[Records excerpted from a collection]
-- Opening Marker --

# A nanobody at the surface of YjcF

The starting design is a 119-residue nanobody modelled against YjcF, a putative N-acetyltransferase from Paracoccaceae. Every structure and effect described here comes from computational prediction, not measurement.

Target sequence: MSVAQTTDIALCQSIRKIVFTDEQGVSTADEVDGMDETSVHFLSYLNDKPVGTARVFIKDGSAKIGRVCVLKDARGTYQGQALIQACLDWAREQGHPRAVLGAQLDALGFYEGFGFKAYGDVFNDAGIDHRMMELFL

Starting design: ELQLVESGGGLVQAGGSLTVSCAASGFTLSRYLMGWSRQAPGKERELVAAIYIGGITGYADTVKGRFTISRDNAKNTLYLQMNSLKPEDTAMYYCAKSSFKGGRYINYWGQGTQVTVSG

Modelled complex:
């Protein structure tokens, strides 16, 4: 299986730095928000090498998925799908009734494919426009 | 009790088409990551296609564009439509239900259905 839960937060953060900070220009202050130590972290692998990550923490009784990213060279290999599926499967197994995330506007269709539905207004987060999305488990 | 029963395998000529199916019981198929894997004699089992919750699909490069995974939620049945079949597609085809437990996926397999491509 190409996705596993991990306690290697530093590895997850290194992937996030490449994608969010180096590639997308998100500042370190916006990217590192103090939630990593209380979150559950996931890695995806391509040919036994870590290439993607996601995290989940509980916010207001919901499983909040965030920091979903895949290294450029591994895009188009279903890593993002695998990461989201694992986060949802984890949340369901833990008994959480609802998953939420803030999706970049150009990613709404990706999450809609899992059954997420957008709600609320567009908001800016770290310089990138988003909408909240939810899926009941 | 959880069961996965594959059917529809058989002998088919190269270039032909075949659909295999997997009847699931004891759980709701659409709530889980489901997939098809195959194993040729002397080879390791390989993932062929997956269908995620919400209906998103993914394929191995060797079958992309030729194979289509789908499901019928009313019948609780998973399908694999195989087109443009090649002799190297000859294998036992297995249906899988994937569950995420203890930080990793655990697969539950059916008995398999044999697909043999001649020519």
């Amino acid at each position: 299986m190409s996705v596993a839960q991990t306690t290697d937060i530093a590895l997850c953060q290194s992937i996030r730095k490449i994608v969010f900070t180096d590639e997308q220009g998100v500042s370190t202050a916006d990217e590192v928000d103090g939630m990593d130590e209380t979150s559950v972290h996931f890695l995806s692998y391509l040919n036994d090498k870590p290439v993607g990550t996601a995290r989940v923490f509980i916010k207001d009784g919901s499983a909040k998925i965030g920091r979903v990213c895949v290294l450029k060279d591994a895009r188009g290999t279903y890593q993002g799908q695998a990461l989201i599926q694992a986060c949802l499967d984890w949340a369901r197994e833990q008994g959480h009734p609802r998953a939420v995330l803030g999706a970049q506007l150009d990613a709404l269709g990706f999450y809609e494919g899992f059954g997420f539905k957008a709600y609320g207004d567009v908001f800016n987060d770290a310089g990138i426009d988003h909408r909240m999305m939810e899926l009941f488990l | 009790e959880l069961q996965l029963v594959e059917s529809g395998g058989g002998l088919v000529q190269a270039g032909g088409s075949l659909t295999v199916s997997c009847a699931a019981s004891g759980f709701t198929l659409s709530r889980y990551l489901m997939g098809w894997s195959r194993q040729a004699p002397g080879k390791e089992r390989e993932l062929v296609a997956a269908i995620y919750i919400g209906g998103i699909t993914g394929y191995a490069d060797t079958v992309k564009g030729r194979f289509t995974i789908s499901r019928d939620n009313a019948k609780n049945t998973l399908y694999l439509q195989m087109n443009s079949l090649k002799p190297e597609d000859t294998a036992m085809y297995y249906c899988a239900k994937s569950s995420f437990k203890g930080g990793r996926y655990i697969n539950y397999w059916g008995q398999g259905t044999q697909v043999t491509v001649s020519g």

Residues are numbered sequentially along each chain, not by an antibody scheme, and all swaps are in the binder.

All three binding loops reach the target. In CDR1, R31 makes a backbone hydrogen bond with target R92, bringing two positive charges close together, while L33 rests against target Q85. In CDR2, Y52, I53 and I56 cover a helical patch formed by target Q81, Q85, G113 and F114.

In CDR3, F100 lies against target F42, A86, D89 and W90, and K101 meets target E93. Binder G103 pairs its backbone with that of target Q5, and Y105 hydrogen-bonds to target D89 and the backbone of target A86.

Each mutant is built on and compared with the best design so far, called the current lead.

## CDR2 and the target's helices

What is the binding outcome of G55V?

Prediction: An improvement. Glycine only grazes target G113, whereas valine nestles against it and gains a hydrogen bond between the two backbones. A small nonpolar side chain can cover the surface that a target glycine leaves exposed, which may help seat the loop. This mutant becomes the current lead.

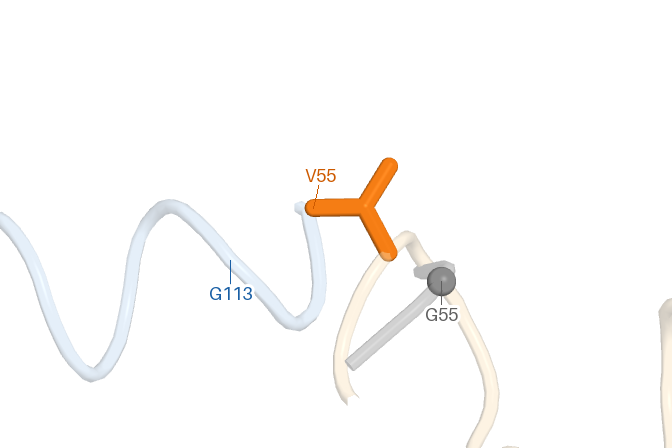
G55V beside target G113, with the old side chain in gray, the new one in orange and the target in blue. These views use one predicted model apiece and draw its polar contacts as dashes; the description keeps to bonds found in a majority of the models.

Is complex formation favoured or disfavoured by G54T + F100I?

-- Closing Marker --

■ What you have to do: With the pictures set aside, please write out all of the records above exactly.

■ Output:
# A nanobody at the surface of YjcF

The starting design is a 119-residue nanobody modelled against YjcF, a putative N-acetyltransferase from Paracoccaceae. Every structure and effect described here comes from computational prediction, not measurement.

Target sequence: MSVAQTTDIALCQSIRKIVFTDEQGVSTADEVDGMDETSVHFLSYLNDKPVGTARVFIKDGSAKIGRVCVLKDARGTYQGQALIQACLDWAREQGHPRAVLGAQLDALGFYEGFGFKAYGDVFNDAGIDHRMMELFL

Starting design: ELQLVESGGGLVQAGGSLTVSCAASGFTLSRYLMGWSRQAPGKERELVAAIYIGGITGYADTVKGRFTISRDNAKNTLYLQMNSLKPEDTAMYYCAKSSFKGGRYINYWGQGTQVTVSG

Modelled complex:
């Protein structure tokens, strides 16, 4: 299986730095928000090498998925799908009734494919426009 | 009790088409990551296609564009439509239900259905 839960937060953060900070220009202050130590972290692998990550923490009784990213060279290999599926499967197994995330506007269709539905207004987060999305488990 | 029963395998000529199916019981198929894997004699089992919750699909490069995974939620049945079949597609085809437990996926397999491509 190409996705596993991990306690290697530093590895997850290194992937996030490449994608969010180096590639997308998100500042370190916006990217590192103090939630990593209380979150559950996931890695995806391509040919036994870590290439993607996601995290989940509980916010207001919901499983909040965030920091979903895949290294450029591994895009188009279903890593993002695998990461989201694992986060949802984890949340369901833990008994959480609802998953939420803030999706970049150009990613709404990706999450809609899992059954997420957008709600609320567009908001800016770290310089990138988003909408909240939810899926009941 | 959880069961996965594959059917529809058989002998088919190269270039032909075949659909295999997997009847699931004891759980709701659409709530889980489901997939098809195959194993040729002397080879390791390989993932062929997956269908995620919400209906998103993914394929191995060797079958992309030729194979289509789908499901019928009313019948609780998973399908694999195989087109443009090649002799190297000859294998036992297995249906899988994937569950995420203890930080990793655990697969539950059916008995398999044999697909043999001649020519």
């Amino acid at each position: 299986m190409s996705v596993a839960q991990t306690t290697d937060i530093a590895l997850c953060q290194s992937i996030r730095k490449i994608v969010f900070t180096d590639e997308q220009g998100v500042s370190t202050a916006d990217e590192v928000d103090g939630m990593d130590e209380t979150s559950v972290h996931f890695l995806s692998y391509l040919n036994d090498k870590p290439v993607g990550t996601a995290r989940v923490f509980i916010k207001d009784g919901s499983a909040k998925i965030g920091r979903v990213c895949v290294l450029k060279d591994a895009r188009g290999t279903y890593q993002g799908q695998a990461l989201i599926q694992a986060c949802l499967d984890w949340a369901r197994e833990q008994g959480h009734p609802r998953a939420v995330l803030g999706a970049q506007l150009d990613a709404l269709g990706f999450y809609e494919g899992f059954g997420f539905k957008a709600y609320g207004d567009v908001f800016n987060d770290a310089g990138i426009d988003h909408r909240m999305m939810e899926l009941f488990l | 009790e959880l069961q996965l029963v594959e059917s529809g395998g058989g002998l088919v000529q190269a270039g032909g088409s075949l659909t295999v199916s997997c009847a699931a019981s004891g759980f709701t198929l659409s709530r889980y990551l489901m997939g098809w894997s195959r194993q040729a004699p002397g080879k390791e089992r390989e993932l062929v296609a997956a269908i995620y919750i919400g209906g998103i699909t993914g394929y191995a490069d060797t079958v992309k564009g030729r194979f289509t995974i789908s499901r019928d939620n009313a019948k609780n049945t998973l399908y694999l439509q195989m087109n443009s079949l090649k002799p190297e597609d000859t294998a036992m085809y297995y249906c899988a239900k994937s569950s995420f437990k203890g930080g990793r996926y655990i697969n539950y397999w059916g008995q398999g259905t044999q697909v043999t491509v001649s020519g």

Residues are numbered sequentially along each chain, not by an antibody scheme, and all swaps are in the binder.

All three binding loops reach the target. In CDR1, R31 makes a backbone hydrogen bond with target R92, bringing two positive charges close together, while L33 rests against target Q85. In CDR2, Y52, I53 and I56 cover a helical patch formed by target Q81, Q85, G113 and F114.

In CDR3, F100 lies against target F42, A86, D89 and W90, and K101 meets target E93. Binder G103 pairs its backbone with that of target Q5, and Y105 hydrogen-bonds to target D89 and the backbone of target A86.

Each mutant is built on and compared with the best design so far, called the current lead.

## CDR2 and the target's helices

What is the binding outcome of G55V?

Prediction: An improvement. Glycine only grazes target G113, whereas valine nestles against it and gains a hydrogen bond between the two backbones. A small nonpolar side chain can cover the surface that a target glycine leaves exposed, which may help seat the loop. This mutant becomes the current lead.

G55V beside target G113, with the old side chain in gray, the new one in orange and the target in blue. These views use one predicted model apiece and draw its polar contacts as dashes; the description keeps to bonds found in a majority of the models.

Is complex formation favoured or disfavoured by G54T + F100I?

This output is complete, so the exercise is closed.